### Data to process

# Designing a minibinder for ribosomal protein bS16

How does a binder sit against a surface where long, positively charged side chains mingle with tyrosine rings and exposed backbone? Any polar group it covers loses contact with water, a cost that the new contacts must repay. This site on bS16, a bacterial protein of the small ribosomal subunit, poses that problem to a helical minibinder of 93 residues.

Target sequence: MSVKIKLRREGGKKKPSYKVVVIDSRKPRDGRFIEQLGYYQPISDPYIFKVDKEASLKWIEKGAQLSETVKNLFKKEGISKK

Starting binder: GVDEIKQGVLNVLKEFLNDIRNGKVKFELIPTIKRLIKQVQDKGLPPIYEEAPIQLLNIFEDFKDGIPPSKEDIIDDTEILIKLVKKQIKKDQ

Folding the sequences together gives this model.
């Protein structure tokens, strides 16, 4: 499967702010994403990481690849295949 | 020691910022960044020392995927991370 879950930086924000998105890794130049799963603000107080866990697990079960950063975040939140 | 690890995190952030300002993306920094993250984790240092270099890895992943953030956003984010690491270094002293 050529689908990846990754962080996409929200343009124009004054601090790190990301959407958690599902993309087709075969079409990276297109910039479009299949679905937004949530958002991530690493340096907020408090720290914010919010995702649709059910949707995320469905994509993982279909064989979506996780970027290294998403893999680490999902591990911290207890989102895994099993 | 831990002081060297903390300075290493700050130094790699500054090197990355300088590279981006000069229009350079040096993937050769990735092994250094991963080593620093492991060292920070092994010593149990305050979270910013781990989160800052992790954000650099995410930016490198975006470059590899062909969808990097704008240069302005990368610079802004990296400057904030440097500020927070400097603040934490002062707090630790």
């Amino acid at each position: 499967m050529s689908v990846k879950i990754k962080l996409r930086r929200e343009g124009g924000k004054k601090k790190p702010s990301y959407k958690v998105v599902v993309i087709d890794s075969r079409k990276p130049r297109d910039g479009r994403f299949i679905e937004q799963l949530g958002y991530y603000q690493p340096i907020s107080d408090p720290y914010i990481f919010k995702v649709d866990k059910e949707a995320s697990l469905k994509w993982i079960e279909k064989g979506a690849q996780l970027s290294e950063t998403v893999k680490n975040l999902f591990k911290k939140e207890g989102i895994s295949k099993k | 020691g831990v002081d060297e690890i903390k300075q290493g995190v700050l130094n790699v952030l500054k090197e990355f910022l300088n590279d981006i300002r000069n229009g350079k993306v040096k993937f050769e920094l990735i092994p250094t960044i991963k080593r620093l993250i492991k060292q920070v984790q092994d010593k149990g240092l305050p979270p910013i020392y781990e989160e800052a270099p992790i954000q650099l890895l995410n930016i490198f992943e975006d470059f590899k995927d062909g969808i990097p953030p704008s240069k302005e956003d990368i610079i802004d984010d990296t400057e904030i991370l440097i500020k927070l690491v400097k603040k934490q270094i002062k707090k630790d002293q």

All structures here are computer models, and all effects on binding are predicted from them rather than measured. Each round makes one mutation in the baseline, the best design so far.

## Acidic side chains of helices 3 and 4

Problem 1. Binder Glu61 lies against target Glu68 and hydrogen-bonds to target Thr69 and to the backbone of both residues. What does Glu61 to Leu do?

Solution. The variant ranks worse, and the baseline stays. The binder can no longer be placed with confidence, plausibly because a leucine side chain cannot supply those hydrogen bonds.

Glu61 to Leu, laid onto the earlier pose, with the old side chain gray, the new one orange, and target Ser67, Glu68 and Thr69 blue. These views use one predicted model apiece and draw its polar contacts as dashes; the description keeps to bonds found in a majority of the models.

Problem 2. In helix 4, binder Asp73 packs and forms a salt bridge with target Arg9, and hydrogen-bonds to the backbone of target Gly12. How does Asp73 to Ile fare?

######
### Data to process

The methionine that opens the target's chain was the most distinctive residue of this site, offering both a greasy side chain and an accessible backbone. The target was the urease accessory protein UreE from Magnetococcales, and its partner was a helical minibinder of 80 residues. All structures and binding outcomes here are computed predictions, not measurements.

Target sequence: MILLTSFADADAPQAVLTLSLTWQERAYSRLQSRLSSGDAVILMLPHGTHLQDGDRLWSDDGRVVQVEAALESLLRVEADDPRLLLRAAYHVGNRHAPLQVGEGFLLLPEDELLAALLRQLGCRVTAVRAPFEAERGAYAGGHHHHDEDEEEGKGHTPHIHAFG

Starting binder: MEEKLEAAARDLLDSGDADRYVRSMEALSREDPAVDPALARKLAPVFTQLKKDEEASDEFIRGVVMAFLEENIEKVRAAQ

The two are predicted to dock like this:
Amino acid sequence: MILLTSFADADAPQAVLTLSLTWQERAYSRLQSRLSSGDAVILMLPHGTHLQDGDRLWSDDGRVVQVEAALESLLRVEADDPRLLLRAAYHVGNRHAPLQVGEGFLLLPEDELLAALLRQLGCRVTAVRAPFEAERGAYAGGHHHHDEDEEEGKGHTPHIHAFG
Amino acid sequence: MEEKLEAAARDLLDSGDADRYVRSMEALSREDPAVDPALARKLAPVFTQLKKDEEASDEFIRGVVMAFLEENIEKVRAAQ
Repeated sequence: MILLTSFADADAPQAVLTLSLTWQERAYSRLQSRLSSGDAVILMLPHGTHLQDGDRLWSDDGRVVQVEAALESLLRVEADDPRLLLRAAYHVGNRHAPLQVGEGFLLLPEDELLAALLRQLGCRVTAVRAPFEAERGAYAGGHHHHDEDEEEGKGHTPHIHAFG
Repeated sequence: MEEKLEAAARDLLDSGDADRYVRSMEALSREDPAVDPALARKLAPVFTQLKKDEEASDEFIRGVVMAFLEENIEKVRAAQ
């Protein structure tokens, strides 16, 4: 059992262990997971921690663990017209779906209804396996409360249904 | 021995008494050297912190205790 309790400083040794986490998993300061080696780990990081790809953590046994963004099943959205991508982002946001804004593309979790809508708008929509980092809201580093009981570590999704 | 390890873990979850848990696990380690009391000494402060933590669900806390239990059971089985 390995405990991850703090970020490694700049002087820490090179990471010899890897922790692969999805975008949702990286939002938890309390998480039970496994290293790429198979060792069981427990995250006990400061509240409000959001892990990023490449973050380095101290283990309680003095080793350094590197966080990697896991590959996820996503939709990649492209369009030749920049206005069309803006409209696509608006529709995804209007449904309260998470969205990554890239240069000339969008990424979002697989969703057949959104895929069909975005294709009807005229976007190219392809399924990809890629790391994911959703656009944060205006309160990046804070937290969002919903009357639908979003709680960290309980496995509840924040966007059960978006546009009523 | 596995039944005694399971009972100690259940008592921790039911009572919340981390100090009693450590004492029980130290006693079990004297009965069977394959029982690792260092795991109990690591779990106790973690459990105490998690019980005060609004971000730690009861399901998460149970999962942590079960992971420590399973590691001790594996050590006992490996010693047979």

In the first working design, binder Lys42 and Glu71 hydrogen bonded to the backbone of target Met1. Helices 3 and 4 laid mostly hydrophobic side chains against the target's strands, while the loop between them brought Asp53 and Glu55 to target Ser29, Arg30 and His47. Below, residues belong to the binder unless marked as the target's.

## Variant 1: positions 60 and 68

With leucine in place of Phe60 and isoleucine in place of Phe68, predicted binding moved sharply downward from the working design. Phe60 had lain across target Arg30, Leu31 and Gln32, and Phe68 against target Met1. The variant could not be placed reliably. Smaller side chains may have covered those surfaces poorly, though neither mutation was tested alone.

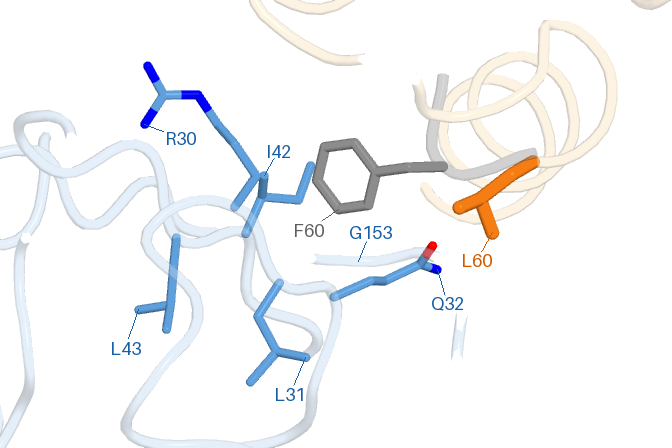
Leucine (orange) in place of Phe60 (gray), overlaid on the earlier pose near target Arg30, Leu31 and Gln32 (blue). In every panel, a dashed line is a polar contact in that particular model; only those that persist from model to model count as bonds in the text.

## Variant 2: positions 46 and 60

######

◆ **Instructions to follow**
From the line containing "# Designing a" down to the line containing "16, 4: 499967702010994403990481690849295949" in the material above, reproduce every line exactly, including the two end lines.

◆ **Answer section**
# Designing a minibinder for ribosomal protein bS16

How does a binder sit against a surface where long, positively charged side chains mingle with tyrosine rings and exposed backbone? Any polar group it covers loses contact with water, a cost that the new contacts must repay. This site on bS16, a bacterial protein of the small ribosomal subunit, poses that problem to a helical minibinder of 93 residues.

Target sequence: MSVKIKLRREGGKKKPSYKVVVIDSRKPRDGRFIEQLGYYQPISDPYIFKVDKEASLKWIEKGAQLSETVKNLFKKEGISKK

Starting binder: GVDEIKQGVLNVLKEFLNDIRNGKVKFELIPTIKRLIKQVQDKGLPPIYEEAPIQLLNIFEDFKDGIPPSKEDIIDDTEILIKLVKKQIKKDQ

Folding the sequences together gives this model.
């Protein structure tokens, strides 16, 4: 499967702010994403990481690849295949 | 020691910022960044020392995927991370 879950930086924000998105890794130049799963603000107080866990697990079960950063975040939140 | 690890995190952030300002993306920094993250984790240092270099890895992943953030956003984010690491270094002293 050529689908990846990754962080996409929200343009124009004054601090790190990301959407958690599902993309087709075969079409990276297109910039479009299949679905937004949530958002991530690493340096907020408090720290914010919010995702649709059910949707995320469905994509993982279909064989979506996780970027290294998403893999680490999902591990911290207890989102895994099993 | 831990002081060297903390300075290493700050130094790699500054090197990355300088590279981006000069229009350079040096993937050769990735092994250094991963080593620093492991060292920070092994010593149990305050979270910013781990989160800052992790954000650099995410930016490198975006470059590899062909969808990097704008240069302005990368610079802004990296400057904030440097500020927070400097603040934490002062707090630790």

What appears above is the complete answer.